Dr. Stanley and Dr. Wordsworth (both men whose inner faith is unquestionably, and it may be, equally deep) present admirable specimens of opposite spiritual moulds,—that which Universities need, but rarely indeed form, and that which they habitually form but never need, in their divines. Dr. Stanley, facing boldly the modern science, writes with equal truth and beauty :— " Science, criticism, philosophy, in their convergent forms, stand before us. But they stand before us in a new attitude. They are not hostile, as in the last century ; they are not contemptuous, they are not scorn- ful; they wish to be religious, they want to be Christian ; they will be friendly if we will but regard them as friends ; they give us counsel, if

we will but take it as counsel and not spurn it as an affront It is possible, no doubt, to see in the advance of critical knowledge a dreary winter of unbelief, which is to be the beginning of the end of the world, and shrivel up every particle of spiritual life. But it is also pos- sible, and more in conformity alike with the laws of nature and with the dictates of faith, to regard it as the keen bright frost which is not the end, but the beginning of life; which braces our nerves after the dissolving heats of summer and the dank fogs of autumn—which kills the noxious insects, and prepares all nature for the freshness and glory of spring."

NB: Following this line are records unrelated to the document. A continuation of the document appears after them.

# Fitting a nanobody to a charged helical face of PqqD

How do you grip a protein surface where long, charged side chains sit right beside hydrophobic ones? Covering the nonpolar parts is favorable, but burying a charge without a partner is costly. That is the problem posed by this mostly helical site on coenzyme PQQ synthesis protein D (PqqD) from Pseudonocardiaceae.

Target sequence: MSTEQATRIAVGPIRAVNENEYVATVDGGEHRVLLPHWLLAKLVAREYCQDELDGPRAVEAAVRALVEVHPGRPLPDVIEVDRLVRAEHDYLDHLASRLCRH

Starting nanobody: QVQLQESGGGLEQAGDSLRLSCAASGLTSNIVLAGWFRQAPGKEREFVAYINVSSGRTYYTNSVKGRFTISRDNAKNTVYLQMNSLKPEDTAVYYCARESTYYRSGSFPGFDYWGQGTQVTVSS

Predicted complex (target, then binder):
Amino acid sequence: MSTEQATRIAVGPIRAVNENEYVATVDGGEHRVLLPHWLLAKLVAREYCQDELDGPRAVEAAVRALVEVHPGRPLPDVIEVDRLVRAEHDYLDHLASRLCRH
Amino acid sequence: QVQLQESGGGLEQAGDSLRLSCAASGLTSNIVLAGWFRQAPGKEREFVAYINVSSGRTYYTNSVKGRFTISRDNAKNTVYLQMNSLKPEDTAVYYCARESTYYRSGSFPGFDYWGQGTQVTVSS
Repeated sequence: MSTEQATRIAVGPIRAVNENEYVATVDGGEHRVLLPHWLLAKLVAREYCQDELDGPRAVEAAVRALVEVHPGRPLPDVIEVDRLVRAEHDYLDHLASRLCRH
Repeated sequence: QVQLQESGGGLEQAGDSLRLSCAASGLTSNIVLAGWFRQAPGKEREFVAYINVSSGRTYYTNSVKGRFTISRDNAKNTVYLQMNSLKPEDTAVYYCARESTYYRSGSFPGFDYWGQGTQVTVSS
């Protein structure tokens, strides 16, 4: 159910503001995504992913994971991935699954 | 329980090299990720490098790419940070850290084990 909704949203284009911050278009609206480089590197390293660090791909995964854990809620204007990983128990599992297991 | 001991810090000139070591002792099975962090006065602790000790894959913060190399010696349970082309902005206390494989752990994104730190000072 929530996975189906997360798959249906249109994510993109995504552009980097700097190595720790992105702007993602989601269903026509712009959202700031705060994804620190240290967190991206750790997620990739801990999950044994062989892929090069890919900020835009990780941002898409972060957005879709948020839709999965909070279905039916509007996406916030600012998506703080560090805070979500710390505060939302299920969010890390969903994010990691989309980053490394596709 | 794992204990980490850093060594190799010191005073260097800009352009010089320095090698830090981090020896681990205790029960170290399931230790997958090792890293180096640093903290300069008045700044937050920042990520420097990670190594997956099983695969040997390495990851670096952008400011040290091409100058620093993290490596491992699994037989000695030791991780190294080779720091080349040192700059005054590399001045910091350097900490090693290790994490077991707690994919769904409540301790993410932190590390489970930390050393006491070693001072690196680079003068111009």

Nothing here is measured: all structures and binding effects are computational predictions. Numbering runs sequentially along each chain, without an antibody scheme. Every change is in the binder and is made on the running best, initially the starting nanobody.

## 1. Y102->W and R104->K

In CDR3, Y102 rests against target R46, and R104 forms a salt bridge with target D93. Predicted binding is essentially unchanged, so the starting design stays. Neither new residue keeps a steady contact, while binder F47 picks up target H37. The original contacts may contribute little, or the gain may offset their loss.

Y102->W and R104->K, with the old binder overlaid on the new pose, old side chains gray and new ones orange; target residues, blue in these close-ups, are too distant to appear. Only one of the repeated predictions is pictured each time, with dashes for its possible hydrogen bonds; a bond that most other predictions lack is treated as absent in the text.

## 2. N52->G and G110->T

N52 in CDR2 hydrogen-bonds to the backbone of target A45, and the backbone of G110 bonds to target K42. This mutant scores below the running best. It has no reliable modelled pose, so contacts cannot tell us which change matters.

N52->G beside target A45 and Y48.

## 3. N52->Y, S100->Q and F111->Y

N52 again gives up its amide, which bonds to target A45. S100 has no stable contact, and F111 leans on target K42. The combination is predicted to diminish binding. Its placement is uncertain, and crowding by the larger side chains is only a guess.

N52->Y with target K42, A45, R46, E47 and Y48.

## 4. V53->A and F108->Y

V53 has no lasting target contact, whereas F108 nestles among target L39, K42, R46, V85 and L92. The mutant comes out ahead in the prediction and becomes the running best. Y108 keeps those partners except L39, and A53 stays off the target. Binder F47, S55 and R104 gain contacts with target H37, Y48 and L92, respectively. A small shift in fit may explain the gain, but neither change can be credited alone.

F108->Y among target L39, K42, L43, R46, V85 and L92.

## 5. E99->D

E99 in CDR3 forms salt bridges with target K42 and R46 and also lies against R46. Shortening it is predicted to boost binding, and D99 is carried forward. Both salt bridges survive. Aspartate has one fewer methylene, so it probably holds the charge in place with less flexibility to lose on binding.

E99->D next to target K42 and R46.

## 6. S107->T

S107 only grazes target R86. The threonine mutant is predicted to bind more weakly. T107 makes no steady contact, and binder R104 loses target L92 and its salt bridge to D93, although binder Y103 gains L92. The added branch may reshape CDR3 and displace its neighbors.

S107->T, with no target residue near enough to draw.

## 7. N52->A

Dr. Wordsworth meanwhile descants, as rumour tells us, to his audience at Westminster Abbey, on Dr. Stanley's enormity in thinking Jael, the wife of Heber the Kenite, any other than a most amiable and blessed woman for her treacherous carpentering in Sisera's forehead. There you see the opposite type of the two men, the one loving the spirit of the Bible, the other perhaps loving its spirit much, but certainly idolizing its letter more,—the one calling upon young Englishmen to reject no single avenue which Christ has opened to the heart,—the other begging them to blockade even the broadest, if it is inconsistent with a formula of biblical theory ;—the one treating Jael as a vindictive patriot, who sinned the worst of sins against the most divine of instincts,—the other as a Scriptural name, possessed of the ordinary Scriptural magic for interchanging the meaning of good and evil, right and wrong. It is the melancholy fate of most Universities to fall a prey either to such theological teachers as these, when they have any theology at all, or to blank unmoral scientific theo- rists, where they have not. It is as rare as it is delightful to find an intellect like Dr. Stanley's, which can keep itself open for new truth without ceasing to feed itself upon the old, which is not prepared to save Israel by decoying the new Science into its tent with the offer of "milk and butter in a lordly dish," and then following it up with the gift of such an iron loving-cup as that,—but which does for that very reason exert a far higher influence for the cause of God in awakening un- prejudiced intellects than the gnarled and sapless consciences of technical theologians can ever hope to apply.